### Directions
All lines of the material that contain "structures" must be copied out.

== == ==

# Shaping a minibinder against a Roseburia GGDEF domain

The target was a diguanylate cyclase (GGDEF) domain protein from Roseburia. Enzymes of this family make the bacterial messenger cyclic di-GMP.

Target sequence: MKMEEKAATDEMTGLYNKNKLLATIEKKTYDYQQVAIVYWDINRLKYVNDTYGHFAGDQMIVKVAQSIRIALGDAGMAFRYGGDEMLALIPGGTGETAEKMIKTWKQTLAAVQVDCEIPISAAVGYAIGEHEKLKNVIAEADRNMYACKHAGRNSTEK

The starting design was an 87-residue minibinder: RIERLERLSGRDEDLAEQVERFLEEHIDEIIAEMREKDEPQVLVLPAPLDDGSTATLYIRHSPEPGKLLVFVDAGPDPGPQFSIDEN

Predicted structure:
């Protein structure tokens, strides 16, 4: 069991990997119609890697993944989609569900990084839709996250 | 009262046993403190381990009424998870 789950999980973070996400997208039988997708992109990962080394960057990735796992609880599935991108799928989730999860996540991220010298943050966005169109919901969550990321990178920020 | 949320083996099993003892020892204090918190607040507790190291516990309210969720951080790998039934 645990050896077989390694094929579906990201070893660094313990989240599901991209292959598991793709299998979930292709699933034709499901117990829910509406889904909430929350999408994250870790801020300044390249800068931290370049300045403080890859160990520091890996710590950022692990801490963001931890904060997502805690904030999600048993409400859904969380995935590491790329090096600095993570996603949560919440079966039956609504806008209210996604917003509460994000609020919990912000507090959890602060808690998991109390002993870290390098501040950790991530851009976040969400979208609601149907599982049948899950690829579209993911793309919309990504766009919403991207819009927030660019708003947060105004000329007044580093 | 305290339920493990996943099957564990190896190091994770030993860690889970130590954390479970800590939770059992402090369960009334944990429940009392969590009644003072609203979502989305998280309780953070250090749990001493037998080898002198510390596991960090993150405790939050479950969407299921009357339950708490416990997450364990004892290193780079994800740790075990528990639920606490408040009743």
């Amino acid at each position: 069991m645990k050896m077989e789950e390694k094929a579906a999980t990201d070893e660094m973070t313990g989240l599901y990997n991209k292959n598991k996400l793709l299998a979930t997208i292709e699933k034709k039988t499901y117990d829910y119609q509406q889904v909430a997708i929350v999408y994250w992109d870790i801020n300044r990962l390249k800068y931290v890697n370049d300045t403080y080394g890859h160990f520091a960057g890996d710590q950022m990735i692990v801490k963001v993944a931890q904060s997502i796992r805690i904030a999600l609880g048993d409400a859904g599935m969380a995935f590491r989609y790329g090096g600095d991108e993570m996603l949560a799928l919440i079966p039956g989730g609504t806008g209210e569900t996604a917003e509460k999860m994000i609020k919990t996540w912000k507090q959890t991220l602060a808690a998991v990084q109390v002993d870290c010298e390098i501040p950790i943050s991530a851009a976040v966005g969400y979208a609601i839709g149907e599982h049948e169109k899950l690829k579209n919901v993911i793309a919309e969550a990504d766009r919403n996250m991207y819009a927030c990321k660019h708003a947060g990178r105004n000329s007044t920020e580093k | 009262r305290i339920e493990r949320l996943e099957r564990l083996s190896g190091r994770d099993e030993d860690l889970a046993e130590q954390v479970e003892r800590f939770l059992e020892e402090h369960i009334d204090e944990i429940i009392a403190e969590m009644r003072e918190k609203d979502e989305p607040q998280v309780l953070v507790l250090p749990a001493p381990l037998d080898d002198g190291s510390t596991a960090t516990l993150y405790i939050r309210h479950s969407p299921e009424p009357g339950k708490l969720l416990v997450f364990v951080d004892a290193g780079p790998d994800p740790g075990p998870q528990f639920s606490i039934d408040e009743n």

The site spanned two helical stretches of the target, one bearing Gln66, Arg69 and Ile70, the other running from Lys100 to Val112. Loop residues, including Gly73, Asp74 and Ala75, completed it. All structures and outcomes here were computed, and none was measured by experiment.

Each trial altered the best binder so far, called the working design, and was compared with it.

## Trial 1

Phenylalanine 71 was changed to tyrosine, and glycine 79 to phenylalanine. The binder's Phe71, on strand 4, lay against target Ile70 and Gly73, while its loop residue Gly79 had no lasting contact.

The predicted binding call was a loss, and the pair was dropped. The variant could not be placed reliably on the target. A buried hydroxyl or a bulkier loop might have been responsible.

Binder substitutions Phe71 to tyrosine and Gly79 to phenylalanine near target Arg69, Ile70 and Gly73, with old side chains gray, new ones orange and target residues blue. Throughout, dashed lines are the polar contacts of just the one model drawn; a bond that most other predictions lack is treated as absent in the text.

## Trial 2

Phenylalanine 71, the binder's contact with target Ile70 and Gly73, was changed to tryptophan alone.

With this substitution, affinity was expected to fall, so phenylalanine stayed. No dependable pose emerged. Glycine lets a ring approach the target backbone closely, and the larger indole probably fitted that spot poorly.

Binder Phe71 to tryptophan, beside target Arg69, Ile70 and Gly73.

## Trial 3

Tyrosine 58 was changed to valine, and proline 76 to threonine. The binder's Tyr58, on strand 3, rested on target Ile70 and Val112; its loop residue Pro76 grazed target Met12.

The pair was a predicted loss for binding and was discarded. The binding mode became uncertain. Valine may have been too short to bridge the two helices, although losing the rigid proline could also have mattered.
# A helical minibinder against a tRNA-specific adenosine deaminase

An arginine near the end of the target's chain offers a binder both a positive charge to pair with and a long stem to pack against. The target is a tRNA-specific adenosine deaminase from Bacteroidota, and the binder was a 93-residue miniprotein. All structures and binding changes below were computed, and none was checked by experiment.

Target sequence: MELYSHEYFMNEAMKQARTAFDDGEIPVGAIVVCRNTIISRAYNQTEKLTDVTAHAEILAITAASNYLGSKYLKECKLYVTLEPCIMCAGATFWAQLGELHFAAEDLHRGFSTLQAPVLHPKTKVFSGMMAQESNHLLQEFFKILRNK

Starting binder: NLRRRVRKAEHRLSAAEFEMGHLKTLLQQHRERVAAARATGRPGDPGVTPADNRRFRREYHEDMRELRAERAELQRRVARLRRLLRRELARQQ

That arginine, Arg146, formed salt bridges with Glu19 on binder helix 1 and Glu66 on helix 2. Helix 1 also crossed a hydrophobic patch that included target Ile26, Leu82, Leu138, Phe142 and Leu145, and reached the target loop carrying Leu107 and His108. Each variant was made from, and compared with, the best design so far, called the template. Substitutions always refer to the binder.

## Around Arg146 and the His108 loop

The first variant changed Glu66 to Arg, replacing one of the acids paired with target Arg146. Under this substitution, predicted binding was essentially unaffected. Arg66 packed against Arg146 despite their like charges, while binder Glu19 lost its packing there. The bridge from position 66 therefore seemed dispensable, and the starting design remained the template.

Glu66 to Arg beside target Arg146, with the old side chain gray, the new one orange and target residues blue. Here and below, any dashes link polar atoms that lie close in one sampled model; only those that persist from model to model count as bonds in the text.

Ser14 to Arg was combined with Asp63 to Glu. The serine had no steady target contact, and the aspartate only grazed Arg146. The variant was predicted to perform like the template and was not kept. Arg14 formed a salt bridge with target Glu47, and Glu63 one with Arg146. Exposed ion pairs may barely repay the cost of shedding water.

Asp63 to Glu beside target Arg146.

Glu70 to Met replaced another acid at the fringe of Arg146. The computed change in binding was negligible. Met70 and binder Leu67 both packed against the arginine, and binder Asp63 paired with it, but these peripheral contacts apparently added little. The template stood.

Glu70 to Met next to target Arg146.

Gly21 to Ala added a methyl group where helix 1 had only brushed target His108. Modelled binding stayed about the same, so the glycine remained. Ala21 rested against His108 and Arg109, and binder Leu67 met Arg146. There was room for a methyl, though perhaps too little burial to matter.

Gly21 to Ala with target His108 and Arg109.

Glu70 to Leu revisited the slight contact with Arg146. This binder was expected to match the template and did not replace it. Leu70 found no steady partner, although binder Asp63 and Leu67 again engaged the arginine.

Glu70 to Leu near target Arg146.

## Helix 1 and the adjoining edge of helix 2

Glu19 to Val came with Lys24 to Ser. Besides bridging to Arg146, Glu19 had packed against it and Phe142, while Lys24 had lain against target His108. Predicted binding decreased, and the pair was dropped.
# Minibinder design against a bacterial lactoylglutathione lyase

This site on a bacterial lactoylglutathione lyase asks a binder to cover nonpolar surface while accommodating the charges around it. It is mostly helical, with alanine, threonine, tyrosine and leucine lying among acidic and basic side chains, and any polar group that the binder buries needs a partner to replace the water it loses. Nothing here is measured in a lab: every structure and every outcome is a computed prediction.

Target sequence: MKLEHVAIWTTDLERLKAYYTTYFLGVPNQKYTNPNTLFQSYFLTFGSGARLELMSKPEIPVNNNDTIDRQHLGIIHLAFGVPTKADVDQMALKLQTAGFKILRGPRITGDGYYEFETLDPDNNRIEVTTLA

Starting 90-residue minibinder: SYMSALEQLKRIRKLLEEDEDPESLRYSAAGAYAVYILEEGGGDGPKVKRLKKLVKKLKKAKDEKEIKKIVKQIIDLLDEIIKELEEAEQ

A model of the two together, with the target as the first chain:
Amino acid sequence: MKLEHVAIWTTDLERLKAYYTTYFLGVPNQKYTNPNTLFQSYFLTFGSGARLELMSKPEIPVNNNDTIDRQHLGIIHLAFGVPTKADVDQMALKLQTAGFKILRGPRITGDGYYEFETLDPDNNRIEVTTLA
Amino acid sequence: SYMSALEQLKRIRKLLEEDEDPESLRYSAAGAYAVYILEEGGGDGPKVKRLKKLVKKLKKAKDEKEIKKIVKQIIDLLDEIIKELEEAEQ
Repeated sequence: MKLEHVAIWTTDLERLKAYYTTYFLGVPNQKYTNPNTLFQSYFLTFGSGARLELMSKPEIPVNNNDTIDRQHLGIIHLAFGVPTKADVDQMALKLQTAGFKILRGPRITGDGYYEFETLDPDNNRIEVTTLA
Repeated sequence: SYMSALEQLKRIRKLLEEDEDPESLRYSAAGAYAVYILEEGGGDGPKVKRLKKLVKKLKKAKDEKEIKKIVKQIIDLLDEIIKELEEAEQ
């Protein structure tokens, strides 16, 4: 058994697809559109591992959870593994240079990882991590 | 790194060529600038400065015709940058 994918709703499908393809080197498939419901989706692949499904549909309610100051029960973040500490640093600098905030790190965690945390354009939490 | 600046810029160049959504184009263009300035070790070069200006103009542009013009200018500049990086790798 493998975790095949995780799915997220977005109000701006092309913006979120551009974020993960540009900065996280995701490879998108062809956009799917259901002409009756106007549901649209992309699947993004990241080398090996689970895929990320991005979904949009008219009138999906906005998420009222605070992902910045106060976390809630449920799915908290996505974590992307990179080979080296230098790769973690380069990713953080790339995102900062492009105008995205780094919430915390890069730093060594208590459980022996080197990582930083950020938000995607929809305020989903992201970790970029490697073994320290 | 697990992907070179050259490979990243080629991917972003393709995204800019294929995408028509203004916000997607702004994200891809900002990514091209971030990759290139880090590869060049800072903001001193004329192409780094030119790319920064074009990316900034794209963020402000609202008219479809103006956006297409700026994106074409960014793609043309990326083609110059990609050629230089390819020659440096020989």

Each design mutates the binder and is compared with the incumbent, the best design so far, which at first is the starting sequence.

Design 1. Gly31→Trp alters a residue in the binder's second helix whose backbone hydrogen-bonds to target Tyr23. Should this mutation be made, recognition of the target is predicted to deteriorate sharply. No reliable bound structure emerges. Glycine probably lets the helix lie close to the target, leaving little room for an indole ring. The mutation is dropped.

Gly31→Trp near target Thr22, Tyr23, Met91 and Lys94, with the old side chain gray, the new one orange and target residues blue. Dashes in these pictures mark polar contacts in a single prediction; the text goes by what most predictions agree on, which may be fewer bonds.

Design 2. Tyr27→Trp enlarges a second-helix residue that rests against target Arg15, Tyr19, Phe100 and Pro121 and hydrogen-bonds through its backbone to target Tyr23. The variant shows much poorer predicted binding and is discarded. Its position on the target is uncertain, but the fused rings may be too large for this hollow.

== == ==

### Solution
The site spanned two helical stretches of the target, one bearing Gln66, Arg69 and Ile70, the other running from Lys100 to Val112. Loop residues, including Gly73, Asp74 and Ala75, completed it. All structures and outcomes here were computed, and none was measured by experiment.
An arginine near the end of the target's chain offers a binder both a positive charge to pair with and a long stem to pack against. The target is a tRNA-specific adenosine deaminase from Bacteroidota, and the binder was a 93-residue miniprotein. All structures and binding changes below were computed, and none was checked by experiment.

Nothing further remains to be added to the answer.